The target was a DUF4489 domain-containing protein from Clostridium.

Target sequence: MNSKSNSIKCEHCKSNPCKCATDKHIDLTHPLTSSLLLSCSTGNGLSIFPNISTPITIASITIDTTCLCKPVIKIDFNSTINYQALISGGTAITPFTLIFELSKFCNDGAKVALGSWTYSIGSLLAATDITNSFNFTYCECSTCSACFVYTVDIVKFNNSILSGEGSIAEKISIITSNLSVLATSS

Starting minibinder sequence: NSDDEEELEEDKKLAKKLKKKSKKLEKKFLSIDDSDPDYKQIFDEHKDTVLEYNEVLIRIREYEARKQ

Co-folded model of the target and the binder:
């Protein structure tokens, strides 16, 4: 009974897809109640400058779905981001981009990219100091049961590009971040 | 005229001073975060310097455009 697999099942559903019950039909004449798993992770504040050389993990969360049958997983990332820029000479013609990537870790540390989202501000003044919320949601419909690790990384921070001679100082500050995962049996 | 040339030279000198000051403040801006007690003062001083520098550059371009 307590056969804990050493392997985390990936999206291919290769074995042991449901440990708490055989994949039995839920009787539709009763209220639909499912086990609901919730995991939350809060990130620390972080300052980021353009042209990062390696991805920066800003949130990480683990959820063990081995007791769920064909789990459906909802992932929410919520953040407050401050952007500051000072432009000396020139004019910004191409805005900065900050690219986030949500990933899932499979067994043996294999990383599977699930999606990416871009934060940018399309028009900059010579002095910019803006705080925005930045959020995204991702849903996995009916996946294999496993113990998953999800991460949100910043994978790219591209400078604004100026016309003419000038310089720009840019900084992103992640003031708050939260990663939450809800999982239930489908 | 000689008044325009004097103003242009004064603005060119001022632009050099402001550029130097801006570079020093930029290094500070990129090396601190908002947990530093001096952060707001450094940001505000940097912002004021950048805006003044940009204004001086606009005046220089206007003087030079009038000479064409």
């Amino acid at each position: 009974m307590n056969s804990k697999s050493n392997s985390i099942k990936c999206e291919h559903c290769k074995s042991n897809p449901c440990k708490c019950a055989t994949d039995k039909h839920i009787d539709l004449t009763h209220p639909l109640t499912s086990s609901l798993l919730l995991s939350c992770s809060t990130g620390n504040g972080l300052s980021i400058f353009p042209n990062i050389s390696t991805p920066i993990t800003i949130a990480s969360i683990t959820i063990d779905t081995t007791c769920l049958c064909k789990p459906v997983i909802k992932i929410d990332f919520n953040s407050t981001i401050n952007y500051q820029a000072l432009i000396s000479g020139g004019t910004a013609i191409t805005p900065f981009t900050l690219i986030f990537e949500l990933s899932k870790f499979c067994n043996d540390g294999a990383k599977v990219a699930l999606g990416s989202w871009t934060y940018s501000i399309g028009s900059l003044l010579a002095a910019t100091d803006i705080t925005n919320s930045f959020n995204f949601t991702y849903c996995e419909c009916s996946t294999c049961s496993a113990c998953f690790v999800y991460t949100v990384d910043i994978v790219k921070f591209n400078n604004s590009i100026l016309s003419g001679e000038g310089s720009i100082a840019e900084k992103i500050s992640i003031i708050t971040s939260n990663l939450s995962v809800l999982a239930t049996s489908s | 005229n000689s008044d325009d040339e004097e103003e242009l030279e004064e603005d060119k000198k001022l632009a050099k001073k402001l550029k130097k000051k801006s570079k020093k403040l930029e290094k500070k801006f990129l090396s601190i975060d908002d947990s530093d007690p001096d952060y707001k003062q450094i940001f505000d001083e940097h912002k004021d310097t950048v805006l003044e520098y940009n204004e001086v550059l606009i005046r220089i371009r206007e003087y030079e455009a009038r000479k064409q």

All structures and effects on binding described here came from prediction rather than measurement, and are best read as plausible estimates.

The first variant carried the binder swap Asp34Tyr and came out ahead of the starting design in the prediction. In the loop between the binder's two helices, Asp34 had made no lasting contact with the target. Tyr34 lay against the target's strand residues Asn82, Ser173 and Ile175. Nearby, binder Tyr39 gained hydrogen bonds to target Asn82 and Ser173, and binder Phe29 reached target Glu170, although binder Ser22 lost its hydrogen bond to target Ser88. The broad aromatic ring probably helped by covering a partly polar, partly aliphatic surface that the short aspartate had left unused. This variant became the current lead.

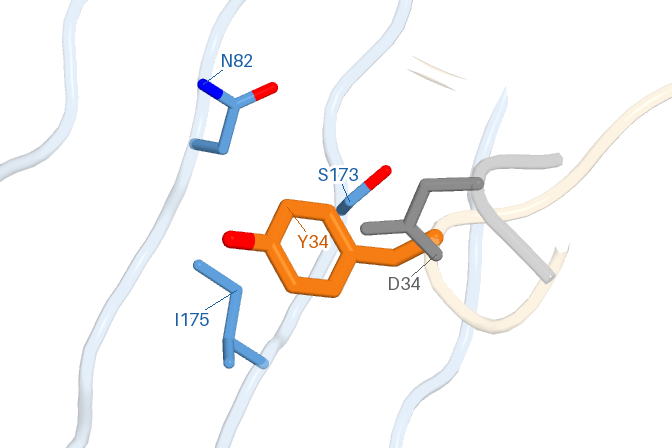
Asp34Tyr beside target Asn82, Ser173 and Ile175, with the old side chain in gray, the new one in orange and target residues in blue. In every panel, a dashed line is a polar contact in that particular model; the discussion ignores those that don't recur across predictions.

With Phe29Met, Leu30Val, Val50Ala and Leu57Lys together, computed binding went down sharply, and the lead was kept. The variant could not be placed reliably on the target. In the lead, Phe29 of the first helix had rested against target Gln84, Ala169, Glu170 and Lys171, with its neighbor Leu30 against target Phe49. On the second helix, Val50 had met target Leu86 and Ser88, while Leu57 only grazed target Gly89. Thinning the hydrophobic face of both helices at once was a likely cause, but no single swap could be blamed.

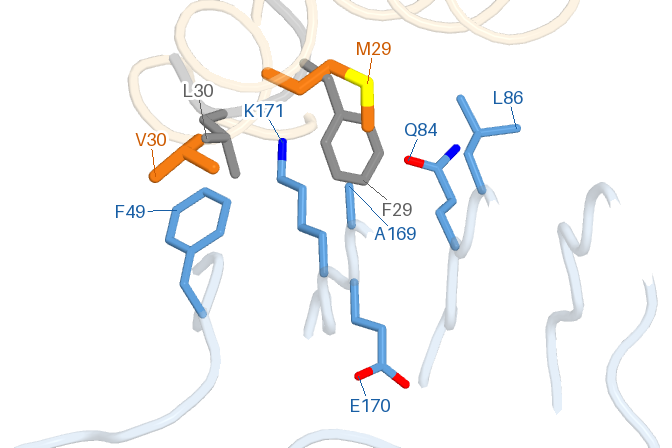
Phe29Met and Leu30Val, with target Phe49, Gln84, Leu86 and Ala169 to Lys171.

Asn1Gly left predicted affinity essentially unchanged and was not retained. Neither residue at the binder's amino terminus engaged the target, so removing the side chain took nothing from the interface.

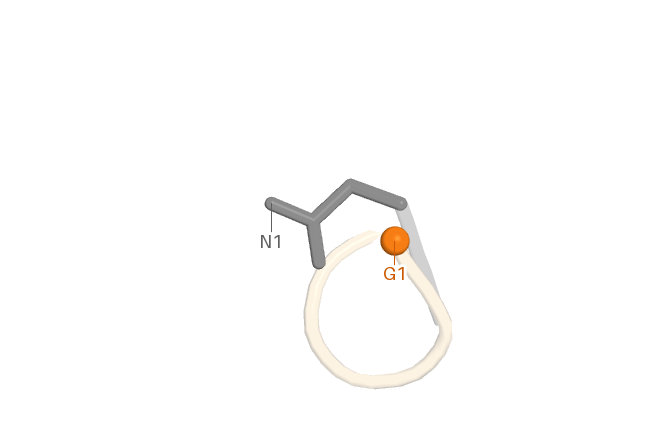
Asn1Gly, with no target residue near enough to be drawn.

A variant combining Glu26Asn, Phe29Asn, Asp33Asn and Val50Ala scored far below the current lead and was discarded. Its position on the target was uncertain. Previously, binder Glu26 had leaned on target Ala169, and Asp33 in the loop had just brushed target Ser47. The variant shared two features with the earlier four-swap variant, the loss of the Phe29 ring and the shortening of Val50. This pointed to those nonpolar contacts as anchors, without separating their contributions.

▬▬▬

*What you have to do*
An exact printout of the listing is needed, minus any pictures it contains.

*Solved problem*
The target was a DUF4489 domain-containing protein from Clostridium.

Target sequence: MNSKSNSIKCEHCKSNPCKCATDKHIDLTHPLTSSLLLSCSTGNGLSIFPNISTPITIASITIDTTCLCKPVIKIDFNSTINYQALISGGTAITPFTLIFELSKFCNDGAKVALGSWTYSIGSLLAATDITNSFNFTYCECSTCSACFVYTVDIVKFNNSILSGEGSIAEKISIITSNLSVLATSS

Starting minibinder sequence: NSDDEEELEEDKKLAKKLKKKSKKLEKKFLSIDDSDPDYKQIFDEHKDTVLEYNEVLIRIREYEARKQ

Co-folded model of the target and the binder:
């Protein structure tokens, strides 16, 4: 009974897809109640400058779905981001981009990219100091049961590009971040 | 005229001073975060310097455009 697999099942559903019950039909004449798993992770504040050389993990969360049958997983990332820029000479013609990537870790540390989202501000003044919320949601419909690790990384921070001679100082500050995962049996 | 040339030279000198000051403040801006007690003062001083520098550059371009 307590056969804990050493392997985390990936999206291919290769074995042991449901440990708490055989994949039995839920009787539709009763209220639909499912086990609901919730995991939350809060990130620390972080300052980021353009042209990062390696991805920066800003949130990480683990959820063990081995007791769920064909789990459906909802992932929410919520953040407050401050952007500051000072432009000396020139004019910004191409805005900065900050690219986030949500990933899932499979067994043996294999990383599977699930999606990416871009934060940018399309028009900059010579002095910019803006705080925005930045959020995204991702849903996995009916996946294999496993113990998953999800991460949100910043994978790219591209400078604004100026016309003419000038310089720009840019900084992103992640003031708050939260990663939450809800999982239930489908 | 000689008044325009004097103003242009004064603005060119001022632009050099402001550029130097801006570079020093930029290094500070990129090396601190908002947990530093001096952060707001450094940001505000940097912002004021950048805006003044940009204004001086606009005046220089206007003087030079009038000479064409």
């Amino acid at each position: 009974m307590n056969s804990k697999s050493n392997s985390i099942k990936c999206e291919h559903c290769k074995s042991n897809p449901c440990k708490c019950a055989t994949d039995k039909h839920i009787d539709l004449t009763h209220p639909l109640t499912s086990s609901l798993l919730l995991s939350c992770s809060t990130g620390n504040g972080l300052s980021i400058f353009p042209n990062i050389s390696t991805p920066i993990t800003i949130a990480s969360i683990t959820i063990d779905t081995t007791c769920l049958c064909k789990p459906v997983i909802k992932i929410d990332f919520n953040s407050t981001i401050n952007y500051q820029a000072l432009i000396s000479g020139g004019t910004a013609i191409t805005p900065f981009t900050l690219i986030f990537e949500l990933s899932k870790f499979c067994n043996d540390g294999a990383k599977v990219a699930l999606g990416s989202w871009t934060y940018s501000i399309g028009s900059l003044l010579a002095a910019t100091d803006i705080t925005n919320s930045f959020n995204f949601t991702y849903c996995e419909c009916s996946t294999c049961s496993a113990c998953f690790v999800y991460t949100v990384d910043i994978v790219k921070f591209n400078n604004s590009i100026l016309s003419g001679e000038g310089s720009i100082a840019e900084k992103i500050s992640i003031i708050t971040s939260n990663l939450s995962v809800l999982a239930t049996s489908s | 005229n000689s008044d325009d040339e004097e103003e242009l030279e004064e603005d060119k000198k001022l632009a050099k001073k402001l550029k130097k000051k801006s570079k020093k403040l930029e290094k500070k801006f990129l090396s601190i975060d908002d947990s530093d007690p001096d952060y707001k003062q450094i940001f505000d001083e940097h912002k004021d310097t950048v805006l003044e520098y940009n204004e001086v550059l606009i005046r220089i371009r206007e003087y030079e455009a009038r000479k064409q």

All structures and effects on binding described here came from prediction rather than measurement, and are best read as plausible estimates.

The first variant carried the binder swap Asp34Tyr and came out ahead of the starting design in the prediction. In the loop between the binder's two helices, Asp34 had made no lasting contact with the target. Tyr34 lay against the target's strand residues Asn82, Ser173 and Ile175. Nearby, binder Tyr39 gained hydrogen bonds to target Asn82 and Ser173, and binder Phe29 reached target Glu170, although binder Ser22 lost its hydrogen bond to target Ser88. The broad aromatic ring probably helped by covering a partly polar, partly aliphatic surface that the short aspartate had left unused. This variant became the current lead.

Asp34Tyr beside target Asn82, Ser173 and Ile175, with the old side chain in gray, the new one in orange and target residues in blue. In every panel, a dashed line is a polar contact in that particular model; the discussion ignores those that don't recur across predictions.

With Phe29Met, Leu30Val, Val50Ala and Leu57Lys together, computed binding went down sharply, and the lead was kept. The variant could not be placed reliably on the target. In the lead, Phe29 of the first helix had rested against target Gln84, Ala169, Glu170 and Lys171, with its neighbor Leu30 against target Phe49. On the second helix, Val50 had met target Leu86 and Ser88, while Leu57 only grazed target Gly89. Thinning the hydrophobic face of both helices at once was a likely cause, but no single swap could be blamed.

Phe29Met and Leu30Val, with target Phe49, Gln84, Leu86 and Ala169 to Lys171.

Asn1Gly left predicted affinity essentially unchanged and was not retained. Neither residue at the binder's amino terminus engaged the target, so removing the side chain took nothing from the interface.

Asn1Gly, with no target residue near enough to be drawn.

A variant combining Glu26Asn, Phe29Asn, Asp33Asn and Val50Ala scored far below the current lead and was discarded. Its position on the target was uncertain. Previously, binder Glu26 had leaned on target Ala169, and Asp33 in the loop had just brushed target Ser47. The variant shared two features with the earlier four-swap variant, the loss of the Phe29 ring and the shortening of Val50. This pointed to those nonpolar contacts as anchors, without separating their contributions.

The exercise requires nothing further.